Hypertension is related to many conditions, including those that affect your heart, kidneys, and thyroid gland. But there are steps you can take to prevent these conditions.

High blood pressure (hypertension) is defined as a systolic reading of 130 mm Hg or higher and a diastolic reading of 80 mm Hg or higher.

When you have hypertension, your blood pushes against your artery walls with excess force, which can eventually cause damage throughout your body. This includes your heart, kidneys, and other organs.

Also, you may develop hypertension-related complications before you know you have high blood pressure. On top of this, some conditions that cause hypertension can worsen your blood pressure if you don’t have them under control.

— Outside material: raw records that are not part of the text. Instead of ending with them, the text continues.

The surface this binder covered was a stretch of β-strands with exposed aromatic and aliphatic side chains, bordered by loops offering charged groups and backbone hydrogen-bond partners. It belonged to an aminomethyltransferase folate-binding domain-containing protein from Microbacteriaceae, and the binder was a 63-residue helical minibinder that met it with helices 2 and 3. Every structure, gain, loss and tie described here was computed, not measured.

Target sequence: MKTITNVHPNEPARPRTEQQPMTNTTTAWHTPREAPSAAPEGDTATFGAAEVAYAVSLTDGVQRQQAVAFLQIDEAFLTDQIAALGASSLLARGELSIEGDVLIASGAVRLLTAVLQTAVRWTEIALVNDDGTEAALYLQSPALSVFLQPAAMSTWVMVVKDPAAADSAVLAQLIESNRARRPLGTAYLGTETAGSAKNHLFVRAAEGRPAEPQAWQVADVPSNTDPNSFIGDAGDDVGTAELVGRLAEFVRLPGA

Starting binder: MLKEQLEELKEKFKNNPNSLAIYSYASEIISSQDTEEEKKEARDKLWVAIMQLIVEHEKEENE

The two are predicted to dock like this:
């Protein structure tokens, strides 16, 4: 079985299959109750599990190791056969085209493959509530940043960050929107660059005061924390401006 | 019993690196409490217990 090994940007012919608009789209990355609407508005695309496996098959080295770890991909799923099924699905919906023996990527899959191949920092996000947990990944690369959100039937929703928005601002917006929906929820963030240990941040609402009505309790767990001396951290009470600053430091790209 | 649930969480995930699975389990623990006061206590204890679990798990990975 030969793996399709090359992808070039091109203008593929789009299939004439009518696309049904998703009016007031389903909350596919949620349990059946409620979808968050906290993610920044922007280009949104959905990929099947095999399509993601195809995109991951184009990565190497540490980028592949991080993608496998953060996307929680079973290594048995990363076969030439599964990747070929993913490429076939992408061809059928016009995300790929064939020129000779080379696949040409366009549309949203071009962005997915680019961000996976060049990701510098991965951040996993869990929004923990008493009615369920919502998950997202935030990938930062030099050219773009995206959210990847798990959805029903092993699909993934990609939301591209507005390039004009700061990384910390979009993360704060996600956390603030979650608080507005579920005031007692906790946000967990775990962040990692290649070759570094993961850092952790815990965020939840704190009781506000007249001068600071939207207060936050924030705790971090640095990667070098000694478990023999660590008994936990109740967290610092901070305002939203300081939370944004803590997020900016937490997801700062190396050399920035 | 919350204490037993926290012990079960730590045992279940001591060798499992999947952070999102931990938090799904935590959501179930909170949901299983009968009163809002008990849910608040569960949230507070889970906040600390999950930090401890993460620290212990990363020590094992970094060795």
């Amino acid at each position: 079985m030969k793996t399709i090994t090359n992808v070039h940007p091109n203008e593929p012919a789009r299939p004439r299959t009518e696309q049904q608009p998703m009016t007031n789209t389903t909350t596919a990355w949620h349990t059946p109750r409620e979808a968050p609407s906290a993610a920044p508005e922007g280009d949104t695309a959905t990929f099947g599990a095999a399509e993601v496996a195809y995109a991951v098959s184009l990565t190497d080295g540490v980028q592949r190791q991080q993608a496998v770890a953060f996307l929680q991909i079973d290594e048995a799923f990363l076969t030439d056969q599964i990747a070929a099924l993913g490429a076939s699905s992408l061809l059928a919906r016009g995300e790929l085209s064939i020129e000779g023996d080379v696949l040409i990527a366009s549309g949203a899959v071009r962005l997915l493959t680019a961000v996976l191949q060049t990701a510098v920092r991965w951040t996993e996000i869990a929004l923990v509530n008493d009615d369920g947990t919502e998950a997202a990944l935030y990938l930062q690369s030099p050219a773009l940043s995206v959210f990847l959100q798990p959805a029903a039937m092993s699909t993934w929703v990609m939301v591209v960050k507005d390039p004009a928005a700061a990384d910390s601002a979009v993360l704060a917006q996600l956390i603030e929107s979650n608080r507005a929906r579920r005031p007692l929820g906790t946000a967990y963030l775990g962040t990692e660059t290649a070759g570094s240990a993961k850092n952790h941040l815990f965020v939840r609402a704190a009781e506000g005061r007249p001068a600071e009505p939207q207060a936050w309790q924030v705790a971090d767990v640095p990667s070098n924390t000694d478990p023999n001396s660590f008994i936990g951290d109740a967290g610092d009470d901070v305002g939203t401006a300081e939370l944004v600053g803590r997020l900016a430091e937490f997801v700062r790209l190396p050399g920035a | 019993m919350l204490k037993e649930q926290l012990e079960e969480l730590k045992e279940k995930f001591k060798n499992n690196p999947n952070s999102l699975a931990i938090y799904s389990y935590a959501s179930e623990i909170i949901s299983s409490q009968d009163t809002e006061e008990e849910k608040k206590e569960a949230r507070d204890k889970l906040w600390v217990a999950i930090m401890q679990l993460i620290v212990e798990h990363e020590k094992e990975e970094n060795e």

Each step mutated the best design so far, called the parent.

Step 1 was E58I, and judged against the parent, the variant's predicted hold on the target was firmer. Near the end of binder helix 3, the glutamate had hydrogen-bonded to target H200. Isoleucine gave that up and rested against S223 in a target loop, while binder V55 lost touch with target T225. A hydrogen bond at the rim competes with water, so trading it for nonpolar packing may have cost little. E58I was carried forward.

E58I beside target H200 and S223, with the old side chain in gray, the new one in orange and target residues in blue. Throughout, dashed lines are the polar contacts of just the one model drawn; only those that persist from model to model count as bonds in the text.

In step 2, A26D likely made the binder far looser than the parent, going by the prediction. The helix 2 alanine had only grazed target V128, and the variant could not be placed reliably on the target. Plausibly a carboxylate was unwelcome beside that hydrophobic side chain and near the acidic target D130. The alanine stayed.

Read on to learn more about some of the most common hypertension-related conditions.

Blood pressure chart showing high and low pressures measured in mm HgShare on Pinterest
High and low blood pressure readings. Design by Diego Sabogal and Ruth Basagoitia

Hypertension is commonly associated with heart problems, including heart attack, heart failure, and angina.

Increased blood pressure may weaken your arteries, which can then reduce the amount of blood and oxygen going back to your heart.

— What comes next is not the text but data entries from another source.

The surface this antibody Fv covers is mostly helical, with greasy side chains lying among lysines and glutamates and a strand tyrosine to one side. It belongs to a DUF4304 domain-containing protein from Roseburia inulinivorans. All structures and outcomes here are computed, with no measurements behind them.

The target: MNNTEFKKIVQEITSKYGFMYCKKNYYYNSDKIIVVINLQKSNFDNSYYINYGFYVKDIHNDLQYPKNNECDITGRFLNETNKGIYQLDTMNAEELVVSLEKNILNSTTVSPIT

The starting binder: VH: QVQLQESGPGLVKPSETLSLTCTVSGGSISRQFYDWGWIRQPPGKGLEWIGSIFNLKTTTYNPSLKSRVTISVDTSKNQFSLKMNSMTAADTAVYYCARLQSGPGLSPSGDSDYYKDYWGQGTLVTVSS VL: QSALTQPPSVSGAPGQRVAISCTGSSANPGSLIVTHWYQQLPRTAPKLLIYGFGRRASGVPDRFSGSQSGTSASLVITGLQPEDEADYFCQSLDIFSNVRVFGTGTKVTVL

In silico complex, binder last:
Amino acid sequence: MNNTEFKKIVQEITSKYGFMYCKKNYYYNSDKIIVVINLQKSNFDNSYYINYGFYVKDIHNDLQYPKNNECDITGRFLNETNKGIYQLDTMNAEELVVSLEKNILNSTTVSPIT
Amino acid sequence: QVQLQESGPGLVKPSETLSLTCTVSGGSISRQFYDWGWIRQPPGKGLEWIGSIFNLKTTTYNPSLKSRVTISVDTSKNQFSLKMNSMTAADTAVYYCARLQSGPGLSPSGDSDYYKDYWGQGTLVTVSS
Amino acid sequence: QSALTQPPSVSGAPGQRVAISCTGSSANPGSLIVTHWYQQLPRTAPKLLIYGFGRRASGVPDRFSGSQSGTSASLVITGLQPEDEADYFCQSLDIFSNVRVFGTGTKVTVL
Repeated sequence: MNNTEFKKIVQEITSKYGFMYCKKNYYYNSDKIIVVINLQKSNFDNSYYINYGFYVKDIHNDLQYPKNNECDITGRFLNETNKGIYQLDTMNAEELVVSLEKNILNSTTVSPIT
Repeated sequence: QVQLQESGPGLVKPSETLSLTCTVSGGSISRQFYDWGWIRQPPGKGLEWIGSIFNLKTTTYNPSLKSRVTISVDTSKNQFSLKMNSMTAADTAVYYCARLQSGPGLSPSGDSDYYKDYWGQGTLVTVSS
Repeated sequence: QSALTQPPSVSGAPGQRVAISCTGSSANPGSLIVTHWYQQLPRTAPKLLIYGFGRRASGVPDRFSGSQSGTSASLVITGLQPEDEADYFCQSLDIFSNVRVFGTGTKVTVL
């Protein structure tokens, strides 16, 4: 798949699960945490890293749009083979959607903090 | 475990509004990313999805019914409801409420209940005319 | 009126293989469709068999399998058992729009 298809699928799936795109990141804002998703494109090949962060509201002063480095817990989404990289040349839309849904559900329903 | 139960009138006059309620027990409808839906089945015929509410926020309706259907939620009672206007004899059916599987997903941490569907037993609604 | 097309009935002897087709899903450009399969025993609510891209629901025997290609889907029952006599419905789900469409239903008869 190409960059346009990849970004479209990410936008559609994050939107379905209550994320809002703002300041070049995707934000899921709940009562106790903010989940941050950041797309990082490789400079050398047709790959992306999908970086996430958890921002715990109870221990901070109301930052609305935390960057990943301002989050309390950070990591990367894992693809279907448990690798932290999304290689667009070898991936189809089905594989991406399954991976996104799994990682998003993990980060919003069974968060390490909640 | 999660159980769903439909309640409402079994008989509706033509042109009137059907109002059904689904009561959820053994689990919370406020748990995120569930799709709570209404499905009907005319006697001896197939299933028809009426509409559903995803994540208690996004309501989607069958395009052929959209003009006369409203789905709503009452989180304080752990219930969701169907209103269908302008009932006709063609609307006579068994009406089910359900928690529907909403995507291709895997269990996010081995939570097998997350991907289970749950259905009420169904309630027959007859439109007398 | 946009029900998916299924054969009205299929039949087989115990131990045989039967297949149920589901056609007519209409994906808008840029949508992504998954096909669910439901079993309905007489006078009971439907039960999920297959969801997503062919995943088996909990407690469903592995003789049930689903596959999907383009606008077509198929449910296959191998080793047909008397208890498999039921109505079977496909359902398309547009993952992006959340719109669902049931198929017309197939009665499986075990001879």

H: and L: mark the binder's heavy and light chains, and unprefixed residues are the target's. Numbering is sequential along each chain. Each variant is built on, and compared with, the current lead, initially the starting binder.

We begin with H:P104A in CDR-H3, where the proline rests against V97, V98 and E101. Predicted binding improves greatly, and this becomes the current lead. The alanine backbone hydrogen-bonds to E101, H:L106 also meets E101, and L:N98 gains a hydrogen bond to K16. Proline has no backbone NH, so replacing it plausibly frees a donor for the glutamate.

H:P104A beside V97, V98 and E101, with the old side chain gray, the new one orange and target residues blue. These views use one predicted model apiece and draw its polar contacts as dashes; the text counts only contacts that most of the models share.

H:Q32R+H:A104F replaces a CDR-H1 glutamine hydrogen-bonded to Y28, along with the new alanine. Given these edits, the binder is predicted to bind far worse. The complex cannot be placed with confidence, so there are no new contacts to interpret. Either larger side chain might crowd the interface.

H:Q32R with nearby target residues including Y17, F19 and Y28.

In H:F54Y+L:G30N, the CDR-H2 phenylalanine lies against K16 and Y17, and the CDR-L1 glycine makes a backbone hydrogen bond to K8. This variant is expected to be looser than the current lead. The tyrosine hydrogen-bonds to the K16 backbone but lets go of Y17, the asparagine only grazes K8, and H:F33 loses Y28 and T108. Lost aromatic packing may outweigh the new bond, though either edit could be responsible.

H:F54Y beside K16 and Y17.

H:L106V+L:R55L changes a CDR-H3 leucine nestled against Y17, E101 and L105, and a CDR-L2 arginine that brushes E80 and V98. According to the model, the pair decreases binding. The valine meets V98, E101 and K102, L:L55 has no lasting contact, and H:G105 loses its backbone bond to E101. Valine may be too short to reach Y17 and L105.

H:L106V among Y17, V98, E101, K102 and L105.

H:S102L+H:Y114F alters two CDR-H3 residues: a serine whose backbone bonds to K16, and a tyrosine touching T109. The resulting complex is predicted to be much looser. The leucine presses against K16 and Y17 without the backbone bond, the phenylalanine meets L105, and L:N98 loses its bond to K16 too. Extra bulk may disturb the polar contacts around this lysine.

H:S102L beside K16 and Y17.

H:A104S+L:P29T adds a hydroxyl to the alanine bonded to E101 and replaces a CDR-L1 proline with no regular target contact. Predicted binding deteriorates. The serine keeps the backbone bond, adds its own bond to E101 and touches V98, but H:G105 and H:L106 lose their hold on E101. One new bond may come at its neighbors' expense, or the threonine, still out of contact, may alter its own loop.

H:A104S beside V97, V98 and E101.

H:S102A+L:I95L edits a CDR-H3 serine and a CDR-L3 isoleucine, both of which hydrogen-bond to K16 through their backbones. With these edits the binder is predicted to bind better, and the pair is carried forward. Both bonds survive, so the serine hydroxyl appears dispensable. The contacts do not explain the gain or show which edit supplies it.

Over time, this can lead to blocked arteries in your heart, which occurs during a heart attack. Heart failure develops when your heart can no longer function as it should.

Angina, on the other hand, is a symptom of chest pain that occurs when your heart doesn’t get enough blood.

If you have obesity, you may have a higher risk of developing hypertension. In fact, according to one 2020 paper, it’s estimated that 65% to 78% of primary hypertension cases can be linked to obesity.

There’s not a single cause of hypertension development in obesity. Instead, researchers in the same paper speculate that it’s an accumulation of problems that develop from increased fat storage in the body, including insulin resistance and hormone changes.

Kidney disease is a common complication in hypertension, and it’s a result of damaged blood vessels in your kidneys. This can reduce your kidneys’ ability to remove wastes from your body, leading to a dangerous backup.

Also, reduced kidney function can cause fluids to build up in your body, which may worsen problems with hypertension.

On the flip side, hypertension is also considered the second most common cause of kidney failure in U.S. adults. If you have both hypertension and diabetes, you’re at an even higher risk of developing kidney disease.

Hypertension is also associated with metabolic syndrome (insulin resistance syndrome), a group of conditions that can increase your risk of serious health complications, such as coronary heart disease and stroke.

It’s estimated that 1 in 3 adults in the United States have metabolic syndrome. But the conditions in this umbrella syndrome are usually preventable, including hypertension.

A doctor may diagnose metabolic syndrome if you have at least three of the following conditions:

Also, having metabolic syndrome can increase your body’s sensitivity to dietary salt and possibly worsen hypertension or increase your risk of developing blood pressure problems.

Also simply known as “sleep apnea,” obstructive sleep apnea causes your breathing to pause during sleep due to a narrowing of your airways. Not only does sleep apnea lead to frequent nighttime awakening and daytime fatigue, but it also deprives your body of oxygen.

Without treatment, sleep apnea can increase your risk of developing hypertension. Some researchers believe that the pauses in breathing that occur with sleep apnea, and possibly the associated sleep deprivation, can increase your blood pressure.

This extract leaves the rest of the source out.